◆ TASK BRIEF ◆
All of the data must be output exactly, with every picture left out.

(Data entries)
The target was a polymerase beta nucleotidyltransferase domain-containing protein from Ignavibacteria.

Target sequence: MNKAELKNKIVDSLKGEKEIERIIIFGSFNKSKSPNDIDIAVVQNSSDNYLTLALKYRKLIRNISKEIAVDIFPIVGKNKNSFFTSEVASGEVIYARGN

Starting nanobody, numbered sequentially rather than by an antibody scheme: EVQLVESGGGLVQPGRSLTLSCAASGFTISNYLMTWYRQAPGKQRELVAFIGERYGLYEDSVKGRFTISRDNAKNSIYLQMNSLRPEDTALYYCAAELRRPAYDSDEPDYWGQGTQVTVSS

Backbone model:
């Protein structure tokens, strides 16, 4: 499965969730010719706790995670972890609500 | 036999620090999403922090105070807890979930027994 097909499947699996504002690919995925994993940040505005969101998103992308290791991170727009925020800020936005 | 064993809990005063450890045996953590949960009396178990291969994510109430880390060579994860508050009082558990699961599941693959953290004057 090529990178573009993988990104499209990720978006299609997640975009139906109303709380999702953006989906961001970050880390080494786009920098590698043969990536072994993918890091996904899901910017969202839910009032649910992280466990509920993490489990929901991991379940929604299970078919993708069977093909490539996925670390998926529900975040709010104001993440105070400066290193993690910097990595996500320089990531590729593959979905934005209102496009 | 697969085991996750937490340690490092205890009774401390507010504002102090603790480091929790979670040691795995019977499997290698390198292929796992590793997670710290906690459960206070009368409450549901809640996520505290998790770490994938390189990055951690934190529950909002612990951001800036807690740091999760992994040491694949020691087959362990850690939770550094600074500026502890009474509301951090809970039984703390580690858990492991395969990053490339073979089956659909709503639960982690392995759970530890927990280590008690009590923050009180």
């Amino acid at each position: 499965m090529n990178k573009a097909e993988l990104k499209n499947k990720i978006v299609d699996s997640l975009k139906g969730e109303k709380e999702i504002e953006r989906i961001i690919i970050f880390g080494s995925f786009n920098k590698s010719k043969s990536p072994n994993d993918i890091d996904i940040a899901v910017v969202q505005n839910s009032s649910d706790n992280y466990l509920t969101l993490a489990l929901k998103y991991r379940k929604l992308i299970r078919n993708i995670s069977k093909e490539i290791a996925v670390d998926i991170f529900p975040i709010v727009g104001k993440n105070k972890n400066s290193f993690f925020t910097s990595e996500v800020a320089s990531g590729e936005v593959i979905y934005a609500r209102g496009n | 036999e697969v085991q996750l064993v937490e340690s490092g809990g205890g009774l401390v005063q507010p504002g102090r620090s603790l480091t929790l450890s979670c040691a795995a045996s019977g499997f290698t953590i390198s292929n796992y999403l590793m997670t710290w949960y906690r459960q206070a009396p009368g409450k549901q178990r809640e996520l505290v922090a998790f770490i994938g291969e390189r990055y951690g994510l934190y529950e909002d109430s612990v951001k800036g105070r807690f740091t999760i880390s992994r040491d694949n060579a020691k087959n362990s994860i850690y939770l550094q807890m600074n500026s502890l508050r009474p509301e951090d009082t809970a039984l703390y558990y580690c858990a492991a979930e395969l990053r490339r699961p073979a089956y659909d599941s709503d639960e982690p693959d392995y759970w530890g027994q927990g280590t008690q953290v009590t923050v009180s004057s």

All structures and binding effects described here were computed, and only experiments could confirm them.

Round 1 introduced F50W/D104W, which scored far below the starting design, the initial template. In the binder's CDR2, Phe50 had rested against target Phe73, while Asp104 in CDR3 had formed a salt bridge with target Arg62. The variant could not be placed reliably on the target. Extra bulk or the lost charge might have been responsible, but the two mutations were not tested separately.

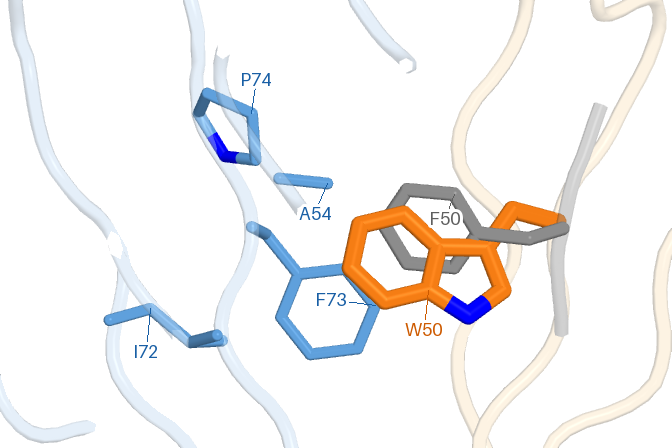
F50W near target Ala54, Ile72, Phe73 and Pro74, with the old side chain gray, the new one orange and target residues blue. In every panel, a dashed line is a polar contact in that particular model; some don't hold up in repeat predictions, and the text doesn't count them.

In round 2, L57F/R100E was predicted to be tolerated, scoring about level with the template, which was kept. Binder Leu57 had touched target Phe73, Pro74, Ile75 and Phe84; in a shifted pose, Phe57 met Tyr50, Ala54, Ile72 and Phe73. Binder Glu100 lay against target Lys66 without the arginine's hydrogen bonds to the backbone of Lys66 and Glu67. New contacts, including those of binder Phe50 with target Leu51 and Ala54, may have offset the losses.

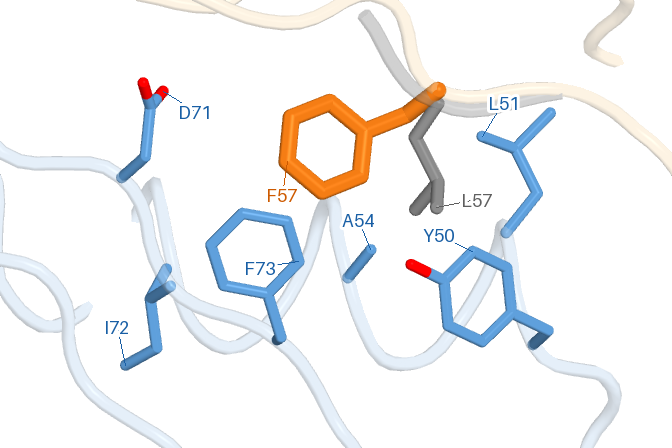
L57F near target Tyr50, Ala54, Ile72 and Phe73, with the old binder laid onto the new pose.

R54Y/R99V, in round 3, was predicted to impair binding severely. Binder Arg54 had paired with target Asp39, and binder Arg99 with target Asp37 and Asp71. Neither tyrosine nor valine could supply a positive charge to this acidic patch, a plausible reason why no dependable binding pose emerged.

◆ EXERCISE RESPONSE ◆
The target was a polymerase beta nucleotidyltransferase domain-containing protein from Ignavibacteria.

Target sequence: MNKAELKNKIVDSLKGEKEIERIIIFGSFNKSKSPNDIDIAVVQNSSDNYLTLALKYRKLIRNISKEIAVDIFPIVGKNKNSFFTSEVASGEVIYARGN

Starting nanobody, numbered sequentially rather than by an antibody scheme: EVQLVESGGGLVQPGRSLTLSCAASGFTISNYLMTWYRQAPGKQRELVAFIGERYGLYEDSVKGRFTISRDNAKNSIYLQMNSLRPEDTALYYCAAELRRPAYDSDEPDYWGQGTQVTVSS

Backbone model:
């Protein structure tokens, strides 16, 4: 499965969730010719706790995670972890609500 | 036999620090999403922090105070807890979930027994 097909499947699996504002690919995925994993940040505005969101998103992308290791991170727009925020800020936005 | 064993809990005063450890045996953590949960009396178990291969994510109430880390060579994860508050009082558990699961599941693959953290004057 090529990178573009993988990104499209990720978006299609997640975009139906109303709380999702953006989906961001970050880390080494786009920098590698043969990536072994993918890091996904899901910017969202839910009032649910992280466990509920993490489990929901991991379940929604299970078919993708069977093909490539996925670390998926529900975040709010104001993440105070400066290193993690910097990595996500320089990531590729593959979905934005209102496009 | 697969085991996750937490340690490092205890009774401390507010504002102090603790480091929790979670040691795995019977499997290698390198292929796992590793997670710290906690459960206070009368409450549901809640996520505290998790770490994938390189990055951690934190529950909002612990951001800036807690740091999760992994040491694949020691087959362990850690939770550094600074500026502890009474509301951090809970039984703390580690858990492991395969990053490339073979089956659909709503639960982690392995759970530890927990280590008690009590923050009180």
């Amino acid at each position: 499965m090529n990178k573009a097909e993988l990104k499209n499947k990720i978006v299609d699996s997640l975009k139906g969730e109303k709380e999702i504002e953006r989906i961001i690919i970050f880390g080494s995925f786009n920098k590698s010719k043969s990536p072994n994993d993918i890091d996904i940040a899901v910017v969202q505005n839910s009032s649910d706790n992280y466990l509920t969101l993490a489990l929901k998103y991991r379940k929604l992308i299970r078919n993708i995670s069977k093909e490539i290791a996925v670390d998926i991170f529900p975040i709010v727009g104001k993440n105070k972890n400066s290193f993690f925020t910097s990595e996500v800020a320089s990531g590729e936005v593959i979905y934005a609500r209102g496009n | 036999e697969v085991q996750l064993v937490e340690s490092g809990g205890g009774l401390v005063q507010p504002g102090r620090s603790l480091t929790l450890s979670c040691a795995a045996s019977g499997f290698t953590i390198s292929n796992y999403l590793m997670t710290w949960y906690r459960q206070a009396p009368g409450k549901q178990r809640e996520l505290v922090a998790f770490i994938g291969e390189r990055y951690g994510l934190y529950e909002d109430s612990v951001k800036g105070r807690f740091t999760i880390s992994r040491d694949n060579a020691k087959n362990s994860i850690y939770l550094q807890m600074n500026s502890l508050r009474p509301e951090d009082t809970a039984l703390y558990y580690c858990a492991a979930e395969l990053r490339r699961p073979a089956y659909d599941s709503d639960e982690p693959d392995y759970w530890g027994q927990g280590t008690q953290v009590t923050v009180s004057s």

All structures and binding effects described here were computed, and only experiments could confirm them.

Round 1 introduced F50W/D104W, which scored far below the starting design, the initial template. In the binder's CDR2, Phe50 had rested against target Phe73, while Asp104 in CDR3 had formed a salt bridge with target Arg62. The variant could not be placed reliably on the target. Extra bulk or the lost charge might have been responsible, but the two mutations were not tested separately.

F50W near target Ala54, Ile72, Phe73 and Pro74, with the old side chain gray, the new one orange and target residues blue. In every panel, a dashed line is a polar contact in that particular model; some don't hold up in repeat predictions, and the text doesn't count them.

In round 2, L57F/R100E was predicted to be tolerated, scoring about level with the template, which was kept. Binder Leu57 had touched target Phe73, Pro74, Ile75 and Phe84; in a shifted pose, Phe57 met Tyr50, Ala54, Ile72 and Phe73. Binder Glu100 lay against target Lys66 without the arginine's hydrogen bonds to the backbone of Lys66 and Glu67. New contacts, including those of binder Phe50 with target Leu51 and Ala54, may have offset the losses.

L57F near target Tyr50, Ala54, Ile72 and Phe73, with the old binder laid onto the new pose.

R54Y/R99V, in round 3, was predicted to impair binding severely. Binder Arg54 had paired with target Asp39, and binder Arg99 with target Asp37 and Asp71. Neither tyrosine nor valine could supply a positive charge to this acidic patch, a plausible reason why no dependable binding pose emerged.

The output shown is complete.